Le budget 2018 prévoit une enveloppe de 12,96 millions d'euros pour financer ces créations, tandis qu'un total de 88 millions d'euros - également réparti entre les régions par la circulaire - est prévu sur toute la durée du plan.

Tout passe par le Siao

Le reste de l'instruction ministérielle se consacre aux modalités de mise en œuvre de ces objectifs. Elle rappelle notamment la définition et les usages de l'intermédiation locative financée par l'Etat ("intervention d'un tiers social, agréé par l'Etat, entre le propriétaire bailleur et le ménage occupant le logement, afin de simplifier et sécuriser la relation locative entre ces deux parties"). Elle précise également les publics cibles, en rappelant que le Siao (service intégré d'accueil et d'orientation) "se voit mettre à disposition, de façon systématique, l'ensemble des places d'intermédiation locative financées par le programme 177".
A destination des acteurs de terrain, l'instruction détaille aussi les "usages recommandés" en matière de mandat de gestion, et notamment les différentes formes de location/sous-location, qui "doit rester l'exception" dans le parc social public.
Sachant que les crédits de l'Etat ne prennent pas en charge les risques locatifs sur les logements en mandat de gestion, l'instruction ministérielle suggère un certain nombre de solutions : recours au dispositif Visale, souscription d'un contrat d'assurance risque impayés et/ou dégradations par le propriétaire bailleur, constitution d'un fonds de sécurisation mutualisé entre les opérateurs au niveau régional ou infrarégional...

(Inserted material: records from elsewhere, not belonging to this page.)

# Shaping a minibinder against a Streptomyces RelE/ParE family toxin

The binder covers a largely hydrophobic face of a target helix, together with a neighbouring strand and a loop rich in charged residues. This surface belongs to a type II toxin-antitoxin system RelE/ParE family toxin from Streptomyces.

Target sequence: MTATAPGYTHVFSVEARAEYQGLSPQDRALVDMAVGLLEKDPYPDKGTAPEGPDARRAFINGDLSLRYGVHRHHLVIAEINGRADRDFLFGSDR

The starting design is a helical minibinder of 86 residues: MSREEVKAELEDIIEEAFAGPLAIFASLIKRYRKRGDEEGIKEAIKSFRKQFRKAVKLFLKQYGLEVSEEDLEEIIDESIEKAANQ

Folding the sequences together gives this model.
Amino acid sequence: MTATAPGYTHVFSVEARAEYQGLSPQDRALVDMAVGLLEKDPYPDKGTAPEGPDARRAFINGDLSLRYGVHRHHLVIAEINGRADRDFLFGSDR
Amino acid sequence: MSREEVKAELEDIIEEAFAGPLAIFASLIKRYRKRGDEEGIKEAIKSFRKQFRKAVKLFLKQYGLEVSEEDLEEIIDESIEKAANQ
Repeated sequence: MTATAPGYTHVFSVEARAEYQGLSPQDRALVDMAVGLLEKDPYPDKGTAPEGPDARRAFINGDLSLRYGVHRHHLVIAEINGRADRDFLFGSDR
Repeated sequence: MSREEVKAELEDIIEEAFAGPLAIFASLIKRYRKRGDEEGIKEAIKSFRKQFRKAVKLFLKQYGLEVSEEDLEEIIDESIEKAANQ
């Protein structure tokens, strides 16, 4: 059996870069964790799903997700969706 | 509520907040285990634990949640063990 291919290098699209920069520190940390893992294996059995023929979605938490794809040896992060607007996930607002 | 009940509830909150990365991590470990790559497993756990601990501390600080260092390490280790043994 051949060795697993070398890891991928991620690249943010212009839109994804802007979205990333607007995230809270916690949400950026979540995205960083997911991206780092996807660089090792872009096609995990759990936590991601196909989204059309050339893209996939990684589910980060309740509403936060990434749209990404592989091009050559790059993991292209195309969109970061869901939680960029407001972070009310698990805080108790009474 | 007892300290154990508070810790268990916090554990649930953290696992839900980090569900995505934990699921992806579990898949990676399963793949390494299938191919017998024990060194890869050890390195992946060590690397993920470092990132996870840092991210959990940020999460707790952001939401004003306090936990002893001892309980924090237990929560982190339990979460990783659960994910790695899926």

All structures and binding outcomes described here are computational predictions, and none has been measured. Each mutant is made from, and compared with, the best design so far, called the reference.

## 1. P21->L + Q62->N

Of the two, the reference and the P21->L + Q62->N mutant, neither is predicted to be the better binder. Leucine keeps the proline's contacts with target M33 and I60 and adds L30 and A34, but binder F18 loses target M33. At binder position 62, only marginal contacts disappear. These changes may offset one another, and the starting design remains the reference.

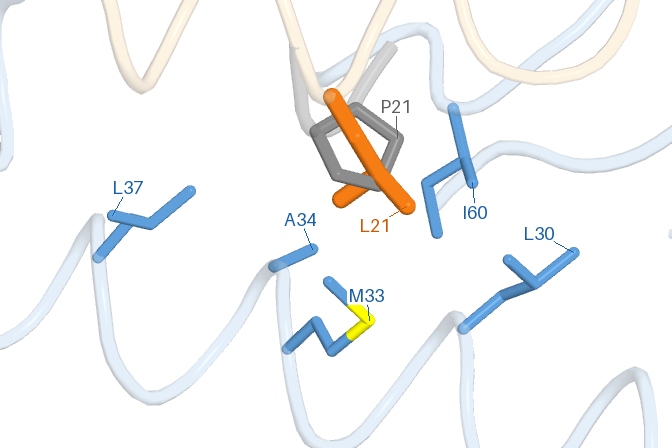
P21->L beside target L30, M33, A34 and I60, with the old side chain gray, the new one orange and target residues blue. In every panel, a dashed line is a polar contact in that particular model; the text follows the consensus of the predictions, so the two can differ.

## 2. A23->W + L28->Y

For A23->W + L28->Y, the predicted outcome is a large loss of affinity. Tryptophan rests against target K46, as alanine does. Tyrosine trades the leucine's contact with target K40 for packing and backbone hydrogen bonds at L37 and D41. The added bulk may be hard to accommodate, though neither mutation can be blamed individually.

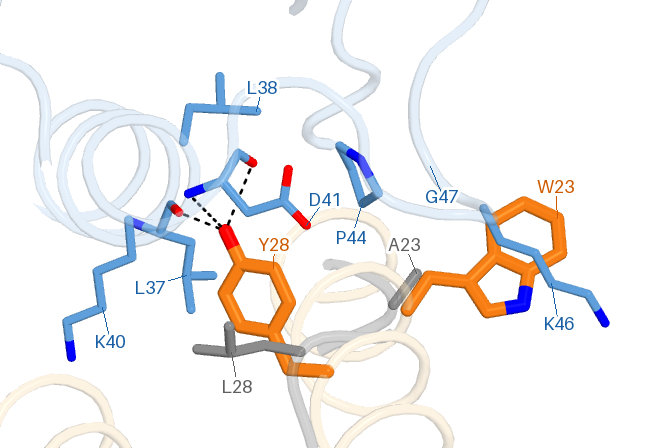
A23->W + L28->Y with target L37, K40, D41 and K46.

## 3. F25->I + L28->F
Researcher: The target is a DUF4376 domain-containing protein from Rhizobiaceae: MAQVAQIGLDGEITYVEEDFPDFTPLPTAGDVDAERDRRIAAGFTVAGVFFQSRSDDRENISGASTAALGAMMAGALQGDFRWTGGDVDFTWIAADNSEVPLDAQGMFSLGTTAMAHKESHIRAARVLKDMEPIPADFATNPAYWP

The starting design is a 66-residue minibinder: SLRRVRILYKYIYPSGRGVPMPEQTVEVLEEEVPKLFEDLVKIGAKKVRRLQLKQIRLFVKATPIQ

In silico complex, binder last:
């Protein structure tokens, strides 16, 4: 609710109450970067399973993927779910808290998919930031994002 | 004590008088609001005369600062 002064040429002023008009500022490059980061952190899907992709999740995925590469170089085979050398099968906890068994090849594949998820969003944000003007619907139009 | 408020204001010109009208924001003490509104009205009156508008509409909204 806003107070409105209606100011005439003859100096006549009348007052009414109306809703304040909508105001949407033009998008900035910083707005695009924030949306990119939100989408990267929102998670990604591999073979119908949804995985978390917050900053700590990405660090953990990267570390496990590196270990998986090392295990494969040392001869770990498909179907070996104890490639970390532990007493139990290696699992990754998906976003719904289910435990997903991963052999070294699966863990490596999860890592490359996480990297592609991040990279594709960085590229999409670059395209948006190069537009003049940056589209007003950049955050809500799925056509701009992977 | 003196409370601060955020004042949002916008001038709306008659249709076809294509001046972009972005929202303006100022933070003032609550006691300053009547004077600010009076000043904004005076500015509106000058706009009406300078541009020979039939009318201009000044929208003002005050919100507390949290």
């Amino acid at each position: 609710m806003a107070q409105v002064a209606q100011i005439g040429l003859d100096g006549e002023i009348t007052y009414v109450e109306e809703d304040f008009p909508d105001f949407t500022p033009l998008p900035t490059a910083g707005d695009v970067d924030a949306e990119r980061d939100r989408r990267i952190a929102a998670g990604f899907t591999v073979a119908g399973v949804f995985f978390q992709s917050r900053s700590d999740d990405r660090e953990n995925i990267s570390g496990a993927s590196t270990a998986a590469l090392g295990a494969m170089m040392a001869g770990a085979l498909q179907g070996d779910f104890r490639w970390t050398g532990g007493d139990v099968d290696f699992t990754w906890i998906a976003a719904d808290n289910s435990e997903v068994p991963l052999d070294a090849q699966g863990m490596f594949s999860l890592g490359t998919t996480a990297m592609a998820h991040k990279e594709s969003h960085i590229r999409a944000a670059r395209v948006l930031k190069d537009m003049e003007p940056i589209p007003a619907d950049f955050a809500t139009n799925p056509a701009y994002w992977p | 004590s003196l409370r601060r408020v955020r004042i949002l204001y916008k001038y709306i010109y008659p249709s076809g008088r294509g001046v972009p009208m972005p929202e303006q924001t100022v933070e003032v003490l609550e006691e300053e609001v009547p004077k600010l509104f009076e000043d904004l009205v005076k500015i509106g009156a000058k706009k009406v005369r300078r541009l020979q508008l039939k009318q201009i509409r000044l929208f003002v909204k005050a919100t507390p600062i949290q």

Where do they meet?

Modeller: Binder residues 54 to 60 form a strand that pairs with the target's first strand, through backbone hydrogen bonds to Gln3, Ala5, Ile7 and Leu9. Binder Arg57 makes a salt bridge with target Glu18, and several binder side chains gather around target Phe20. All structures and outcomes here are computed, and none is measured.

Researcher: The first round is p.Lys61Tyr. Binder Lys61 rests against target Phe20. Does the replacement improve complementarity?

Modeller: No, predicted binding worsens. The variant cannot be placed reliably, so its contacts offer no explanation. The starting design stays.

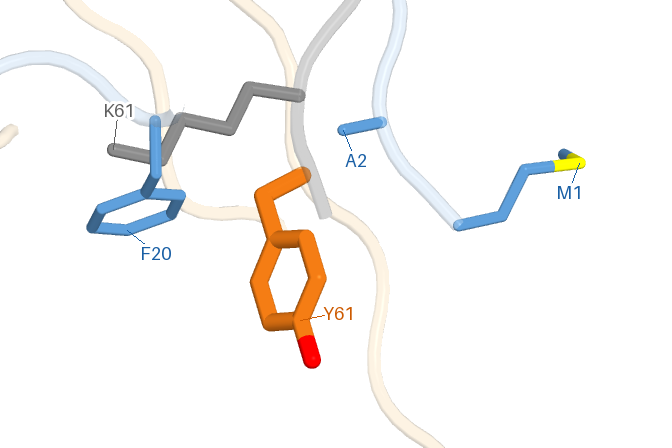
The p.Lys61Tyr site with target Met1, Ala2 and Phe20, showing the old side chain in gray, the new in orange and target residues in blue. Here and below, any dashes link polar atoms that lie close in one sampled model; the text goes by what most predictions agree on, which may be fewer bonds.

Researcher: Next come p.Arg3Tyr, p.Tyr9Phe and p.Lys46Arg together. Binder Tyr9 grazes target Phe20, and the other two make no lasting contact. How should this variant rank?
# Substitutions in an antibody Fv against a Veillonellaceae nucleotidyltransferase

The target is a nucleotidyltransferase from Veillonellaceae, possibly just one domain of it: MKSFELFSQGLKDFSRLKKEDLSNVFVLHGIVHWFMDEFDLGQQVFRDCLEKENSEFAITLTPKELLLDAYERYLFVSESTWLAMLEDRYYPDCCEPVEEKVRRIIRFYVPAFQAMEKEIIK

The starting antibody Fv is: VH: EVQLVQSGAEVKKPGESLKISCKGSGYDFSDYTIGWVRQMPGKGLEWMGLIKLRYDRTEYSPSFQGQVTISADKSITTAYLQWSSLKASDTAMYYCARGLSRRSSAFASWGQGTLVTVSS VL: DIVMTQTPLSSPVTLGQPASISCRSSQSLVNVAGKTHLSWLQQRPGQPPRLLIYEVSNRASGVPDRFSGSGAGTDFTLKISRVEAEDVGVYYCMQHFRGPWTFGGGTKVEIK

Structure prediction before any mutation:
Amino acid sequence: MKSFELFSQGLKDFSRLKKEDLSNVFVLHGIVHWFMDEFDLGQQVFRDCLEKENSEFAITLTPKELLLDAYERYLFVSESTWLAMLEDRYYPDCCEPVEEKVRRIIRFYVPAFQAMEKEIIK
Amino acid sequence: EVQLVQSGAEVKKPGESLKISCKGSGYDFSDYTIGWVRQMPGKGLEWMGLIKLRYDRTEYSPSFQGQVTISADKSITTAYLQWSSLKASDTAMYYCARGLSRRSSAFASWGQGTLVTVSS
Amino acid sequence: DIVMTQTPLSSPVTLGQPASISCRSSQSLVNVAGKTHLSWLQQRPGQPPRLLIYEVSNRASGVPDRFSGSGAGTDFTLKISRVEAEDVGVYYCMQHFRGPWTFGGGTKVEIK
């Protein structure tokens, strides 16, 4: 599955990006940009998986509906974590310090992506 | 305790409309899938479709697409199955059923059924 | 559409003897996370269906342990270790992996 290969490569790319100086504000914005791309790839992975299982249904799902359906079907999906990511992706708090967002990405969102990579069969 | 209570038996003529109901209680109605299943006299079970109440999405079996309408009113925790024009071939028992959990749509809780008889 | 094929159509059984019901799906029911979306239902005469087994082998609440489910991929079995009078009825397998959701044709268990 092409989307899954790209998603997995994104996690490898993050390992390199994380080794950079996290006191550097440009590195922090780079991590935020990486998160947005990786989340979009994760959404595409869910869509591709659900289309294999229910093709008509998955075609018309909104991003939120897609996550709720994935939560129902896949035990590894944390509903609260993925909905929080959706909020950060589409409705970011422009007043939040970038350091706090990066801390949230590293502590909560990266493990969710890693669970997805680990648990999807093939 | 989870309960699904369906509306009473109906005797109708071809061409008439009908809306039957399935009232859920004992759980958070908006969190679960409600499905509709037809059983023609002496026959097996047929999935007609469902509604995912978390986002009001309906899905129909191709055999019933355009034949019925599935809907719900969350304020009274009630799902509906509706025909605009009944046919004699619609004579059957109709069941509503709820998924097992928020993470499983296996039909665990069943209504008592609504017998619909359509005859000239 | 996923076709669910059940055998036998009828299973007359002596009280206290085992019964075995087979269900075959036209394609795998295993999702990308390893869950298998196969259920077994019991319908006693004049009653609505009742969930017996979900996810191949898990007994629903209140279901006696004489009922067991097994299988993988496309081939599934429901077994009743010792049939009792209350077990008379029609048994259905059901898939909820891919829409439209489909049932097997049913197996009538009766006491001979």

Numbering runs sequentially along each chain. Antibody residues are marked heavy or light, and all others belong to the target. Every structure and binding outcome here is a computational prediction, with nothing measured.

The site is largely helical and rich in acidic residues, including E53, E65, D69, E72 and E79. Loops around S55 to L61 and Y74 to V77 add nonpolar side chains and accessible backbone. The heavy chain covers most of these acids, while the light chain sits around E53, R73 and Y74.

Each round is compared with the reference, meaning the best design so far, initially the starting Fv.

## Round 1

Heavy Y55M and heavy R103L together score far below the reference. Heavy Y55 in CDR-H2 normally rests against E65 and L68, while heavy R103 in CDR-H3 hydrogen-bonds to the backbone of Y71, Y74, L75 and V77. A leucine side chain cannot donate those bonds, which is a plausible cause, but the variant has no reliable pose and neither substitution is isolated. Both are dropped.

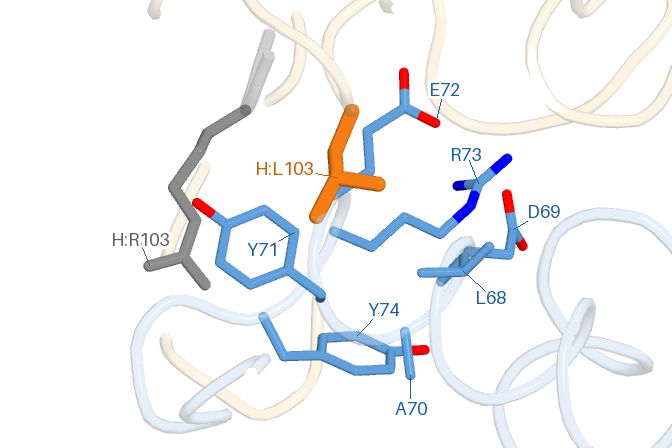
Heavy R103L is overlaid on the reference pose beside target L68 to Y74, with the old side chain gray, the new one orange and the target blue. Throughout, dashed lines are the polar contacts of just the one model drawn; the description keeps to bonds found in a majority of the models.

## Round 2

Les collectivités invitées à participer à la captation de logements

En matière de gouvernance, l'instruction rappelle que le "PDALHPD [plan départemental d'action pour le logement et l'hébergement des personnes défavorisées, ndlr] est le lieu de la coordination stratégique et opérationnelle" de la stratégie territoriale de développement de l'intermédiation locative et de mobilisation du parc privé.
Sur ce dernier point, une annexe de l'instruction ministérielle revient sur "l'organisation de la captation de logements". Elle demande notamment aux directions départementales de la cohésion sociale (DDCS) de contractualiser sur des objectifs quantitatifs et qualitatifs de captation de logements avec les opérateurs gestionnaires d'intermédiation locative. Ces derniers "devront justifier de leurs compétences et capacités à organiser une captation professionnelle". La captation sera financée au forfait par logement, afin de couvrir les différents aspects de cette démarche : communication auprès des bailleurs, prospection et validation des propositions de logements, visite et validation technique des logements, assistance au bailleur dans les démarches de conventionnement avec l'Anah et les éventuelles demandes d'aide aux travaux, tenue à jour d'une liste de logements captés, information du Siao dès captation d'un logement...
L'instruction précise que "par souci de cohérence et d'articulation avec les dispositifs d'intermédiation locative non financés par l'Etat, la maîtrise d'ouvrage de la mission captation pourra être déléguée - avec les financements correspondants - à une collectivité territoriale volontaire, par convention". Cette collectivité pourra ainsi être chargée, sur son territoire, de la captation de logements (en régie ou par convention avec un operateur).
Par ailleurs, les communes, EPCI et conseils départementaux peuvent également appuyer ces efforts de captation du parc privé, notamment en mettant en place des primes locales pour les bailleurs, en abondant des fonds de sécurisation des risques locatifs ou en portant des campagnes de communication.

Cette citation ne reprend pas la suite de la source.